● Task statement: Each entry that follows is to be retyped exactly. Pictures do not belong in the copy.

Records from a dataset
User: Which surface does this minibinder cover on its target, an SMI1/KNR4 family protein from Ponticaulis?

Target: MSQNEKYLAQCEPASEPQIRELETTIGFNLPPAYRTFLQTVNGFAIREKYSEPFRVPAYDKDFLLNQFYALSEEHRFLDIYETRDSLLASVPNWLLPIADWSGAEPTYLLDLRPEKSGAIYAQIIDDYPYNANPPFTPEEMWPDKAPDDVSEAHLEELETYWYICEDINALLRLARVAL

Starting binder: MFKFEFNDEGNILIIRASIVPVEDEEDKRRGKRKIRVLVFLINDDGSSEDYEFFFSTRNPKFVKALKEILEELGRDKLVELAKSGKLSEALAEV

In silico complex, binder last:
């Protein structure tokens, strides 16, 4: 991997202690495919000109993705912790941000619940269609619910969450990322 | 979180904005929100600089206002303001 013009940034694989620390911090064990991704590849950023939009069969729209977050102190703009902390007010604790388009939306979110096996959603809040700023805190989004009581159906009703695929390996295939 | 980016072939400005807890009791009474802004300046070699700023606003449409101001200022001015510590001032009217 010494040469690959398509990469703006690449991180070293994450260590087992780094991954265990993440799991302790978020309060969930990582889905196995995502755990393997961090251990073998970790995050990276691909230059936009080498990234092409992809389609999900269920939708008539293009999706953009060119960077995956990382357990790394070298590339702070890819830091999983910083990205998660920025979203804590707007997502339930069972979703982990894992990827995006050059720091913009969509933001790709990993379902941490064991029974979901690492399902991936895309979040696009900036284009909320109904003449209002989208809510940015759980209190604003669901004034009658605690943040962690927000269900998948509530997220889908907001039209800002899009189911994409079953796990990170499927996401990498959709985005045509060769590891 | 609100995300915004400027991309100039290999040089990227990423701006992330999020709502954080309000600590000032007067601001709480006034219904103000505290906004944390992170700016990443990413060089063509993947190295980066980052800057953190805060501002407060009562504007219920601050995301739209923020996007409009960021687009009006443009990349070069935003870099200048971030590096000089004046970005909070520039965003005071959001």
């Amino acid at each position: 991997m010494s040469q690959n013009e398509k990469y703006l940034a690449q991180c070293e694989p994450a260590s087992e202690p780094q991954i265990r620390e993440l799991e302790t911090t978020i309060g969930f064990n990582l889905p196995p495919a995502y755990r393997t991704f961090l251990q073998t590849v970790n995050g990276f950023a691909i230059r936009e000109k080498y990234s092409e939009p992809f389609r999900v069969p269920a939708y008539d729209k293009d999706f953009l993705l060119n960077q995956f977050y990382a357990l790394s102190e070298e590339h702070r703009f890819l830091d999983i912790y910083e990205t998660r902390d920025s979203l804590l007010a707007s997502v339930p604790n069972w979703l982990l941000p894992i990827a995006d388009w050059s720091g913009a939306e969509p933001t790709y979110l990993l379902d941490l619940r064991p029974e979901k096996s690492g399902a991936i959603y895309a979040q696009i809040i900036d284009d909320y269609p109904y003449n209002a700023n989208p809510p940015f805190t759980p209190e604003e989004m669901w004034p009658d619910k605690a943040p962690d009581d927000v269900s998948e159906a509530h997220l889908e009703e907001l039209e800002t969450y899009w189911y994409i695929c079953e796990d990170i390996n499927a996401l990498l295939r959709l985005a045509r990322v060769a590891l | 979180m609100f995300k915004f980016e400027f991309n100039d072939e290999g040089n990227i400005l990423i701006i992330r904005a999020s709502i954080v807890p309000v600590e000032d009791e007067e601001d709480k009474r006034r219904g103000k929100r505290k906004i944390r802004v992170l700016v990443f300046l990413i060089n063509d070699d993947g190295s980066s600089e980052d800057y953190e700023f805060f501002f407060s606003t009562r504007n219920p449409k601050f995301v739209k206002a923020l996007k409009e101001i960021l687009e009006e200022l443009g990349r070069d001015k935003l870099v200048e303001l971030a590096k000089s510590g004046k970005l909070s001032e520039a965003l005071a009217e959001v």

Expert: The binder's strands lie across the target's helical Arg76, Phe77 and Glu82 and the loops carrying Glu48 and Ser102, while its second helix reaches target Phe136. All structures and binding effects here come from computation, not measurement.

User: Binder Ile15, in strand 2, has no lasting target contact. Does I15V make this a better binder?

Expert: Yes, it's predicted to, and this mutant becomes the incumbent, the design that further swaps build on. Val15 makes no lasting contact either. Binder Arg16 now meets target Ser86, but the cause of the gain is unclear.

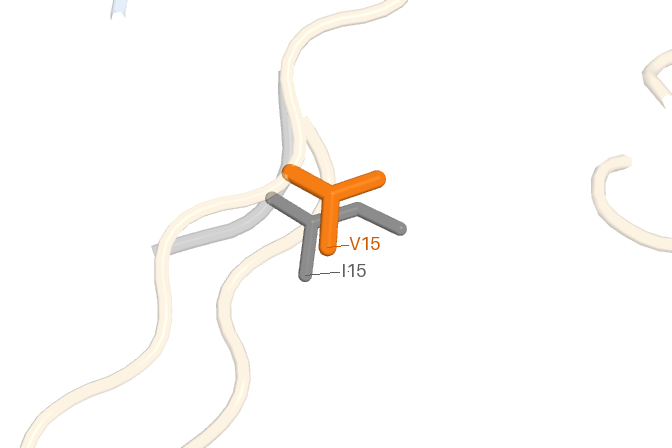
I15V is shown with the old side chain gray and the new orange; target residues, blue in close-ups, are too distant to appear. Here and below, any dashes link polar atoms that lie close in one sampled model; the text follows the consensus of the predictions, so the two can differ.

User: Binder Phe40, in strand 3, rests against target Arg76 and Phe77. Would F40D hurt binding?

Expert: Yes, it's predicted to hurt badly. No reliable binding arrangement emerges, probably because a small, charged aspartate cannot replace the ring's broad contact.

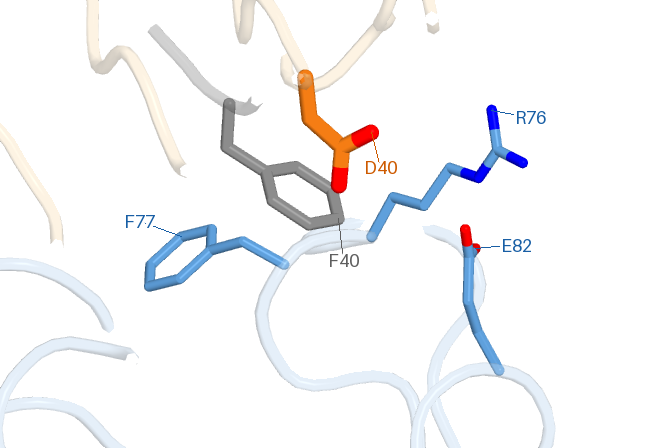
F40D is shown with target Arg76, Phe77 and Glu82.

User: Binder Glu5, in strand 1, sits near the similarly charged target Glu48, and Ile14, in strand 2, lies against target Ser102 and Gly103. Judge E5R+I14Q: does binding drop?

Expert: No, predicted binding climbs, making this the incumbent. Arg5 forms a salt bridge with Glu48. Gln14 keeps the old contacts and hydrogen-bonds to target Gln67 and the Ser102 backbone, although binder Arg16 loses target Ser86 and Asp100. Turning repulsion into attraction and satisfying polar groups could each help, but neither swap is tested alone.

● Answer to the exercise:
User: Which surface does this minibinder cover on its target, an SMI1/KNR4 family protein from Ponticaulis?

Target: MSQNEKYLAQCEPASEPQIRELETTIGFNLPPAYRTFLQTVNGFAIREKYSEPFRVPAYDKDFLLNQFYALSEEHRFLDIYETRDSLLASVPNWLLPIADWSGAEPTYLLDLRPEKSGAIYAQIIDDYPYNANPPFTPEEMWPDKAPDDVSEAHLEELETYWYICEDINALLRLARVAL

Starting binder: MFKFEFNDEGNILIIRASIVPVEDEEDKRRGKRKIRVLVFLINDDGSSEDYEFFFSTRNPKFVKALKEILEELGRDKLVELAKSGKLSEALAEV

In silico complex, binder last:
């Protein structure tokens, strides 16, 4: 991997202690495919000109993705912790941000619940269609619910969450990322 | 979180904005929100600089206002303001 013009940034694989620390911090064990991704590849950023939009069969729209977050102190703009902390007010604790388009939306979110096996959603809040700023805190989004009581159906009703695929390996295939 | 980016072939400005807890009791009474802004300046070699700023606003449409101001200022001015510590001032009217 010494040469690959398509990469703006690449991180070293994450260590087992780094991954265990993440799991302790978020309060969930990582889905196995995502755990393997961090251990073998970790995050990276691909230059936009080498990234092409992809389609999900269920939708008539293009999706953009060119960077995956990382357990790394070298590339702070890819830091999983910083990205998660920025979203804590707007997502339930069972979703982990894992990827995006050059720091913009969509933001790709990993379902941490064991029974979901690492399902991936895309979040696009900036284009909320109904003449209002989208809510940015759980209190604003669901004034009658605690943040962690927000269900998948509530997220889908907001039209800002899009189911994409079953796990990170499927996401990498959709985005045509060769590891 | 609100995300915004400027991309100039290999040089990227990423701006992330999020709502954080309000600590000032007067601001709480006034219904103000505290906004944390992170700016990443990413060089063509993947190295980066980052800057953190805060501002407060009562504007219920601050995301739209923020996007409009960021687009009006443009990349070069935003870099200048971030590096000089004046970005909070520039965003005071959001």
């Amino acid at each position: 991997m010494s040469q690959n013009e398509k990469y703006l940034a690449q991180c070293e694989p994450a260590s087992e202690p780094q991954i265990r620390e993440l799991e302790t911090t978020i309060g969930f064990n990582l889905p196995p495919a995502y755990r393997t991704f961090l251990q073998t590849v970790n995050g990276f950023a691909i230059r936009e000109k080498y990234s092409e939009p992809f389609r999900v069969p269920a939708y008539d729209k293009d999706f953009l993705l060119n960077q995956f977050y990382a357990l790394s102190e070298e590339h702070r703009f890819l830091d999983i912790y910083e990205t998660r902390d920025s979203l804590l007010a707007s997502v339930p604790n069972w979703l982990l941000p894992i990827a995006d388009w050059s720091g913009a939306e969509p933001t790709y979110l990993l379902d941490l619940r064991p029974e979901k096996s690492g399902a991936i959603y895309a979040q696009i809040i900036d284009d909320y269609p109904y003449n209002a700023n989208p809510p940015f805190t759980p209190e604003e989004m669901w004034p009658d619910k605690a943040p962690d009581d927000v269900s998948e159906a509530h997220l889908e009703e907001l039209e800002t969450y899009w189911y994409i695929c079953e796990d990170i390996n499927a996401l990498l295939r959709l985005a045509r990322v060769a590891l | 979180m609100f995300k915004f980016e400027f991309n100039d072939e290999g040089n990227i400005l990423i701006i992330r904005a999020s709502i954080v807890p309000v600590e000032d009791e007067e601001d709480k009474r006034r219904g103000k929100r505290k906004i944390r802004v992170l700016v990443f300046l990413i060089n063509d070699d993947g190295s980066s600089e980052d800057y953190e700023f805060f501002f407060s606003t009562r504007n219920p449409k601050f995301v739209k206002a923020l996007k409009e101001i960021l687009e009006e200022l443009g990349r070069d001015k935003l870099v200048e303001l971030a590096k000089s510590g004046k970005l909070s001032e520039a965003l005071a009217e959001v």

Expert: The binder's strands lie across the target's helical Arg76, Phe77 and Glu82 and the loops carrying Glu48 and Ser102, while its second helix reaches target Phe136. All structures and binding effects here come from computation, not measurement.

User: Binder Ile15, in strand 2, has no lasting target contact. Does I15V make this a better binder?

Expert: Yes, it's predicted to, and this mutant becomes the incumbent, the design that further swaps build on. Val15 makes no lasting contact either. Binder Arg16 now meets target Ser86, but the cause of the gain is unclear.

I15V is shown with the old side chain gray and the new orange; target residues, blue in close-ups, are too distant to appear. Here and below, any dashes link polar atoms that lie close in one sampled model; the text follows the consensus of the predictions, so the two can differ.

User: Binder Phe40, in strand 3, rests against target Arg76 and Phe77. Would F40D hurt binding?

Expert: Yes, it's predicted to hurt badly. No reliable binding arrangement emerges, probably because a small, charged aspartate cannot replace the ring's broad contact.

F40D is shown with target Arg76, Phe77 and Glu82.

User: Binder Glu5, in strand 1, sits near the similarly charged target Glu48, and Ile14, in strand 2, lies against target Ser102 and Gly103. Judge E5R+I14Q: does binding drop?

Expert: No, predicted binding climbs, making this the incumbent. Arg5 forms a salt bridge with Glu48. Gln14 keeps the old contacts and hydrogen-bonds to target Gln67 and the Ser102 backbone, although binder Arg16 loses target Ser86 and Asp100. Turning repulsion into attraction and satisfying polar groups could each help, but neither swap is tested alone.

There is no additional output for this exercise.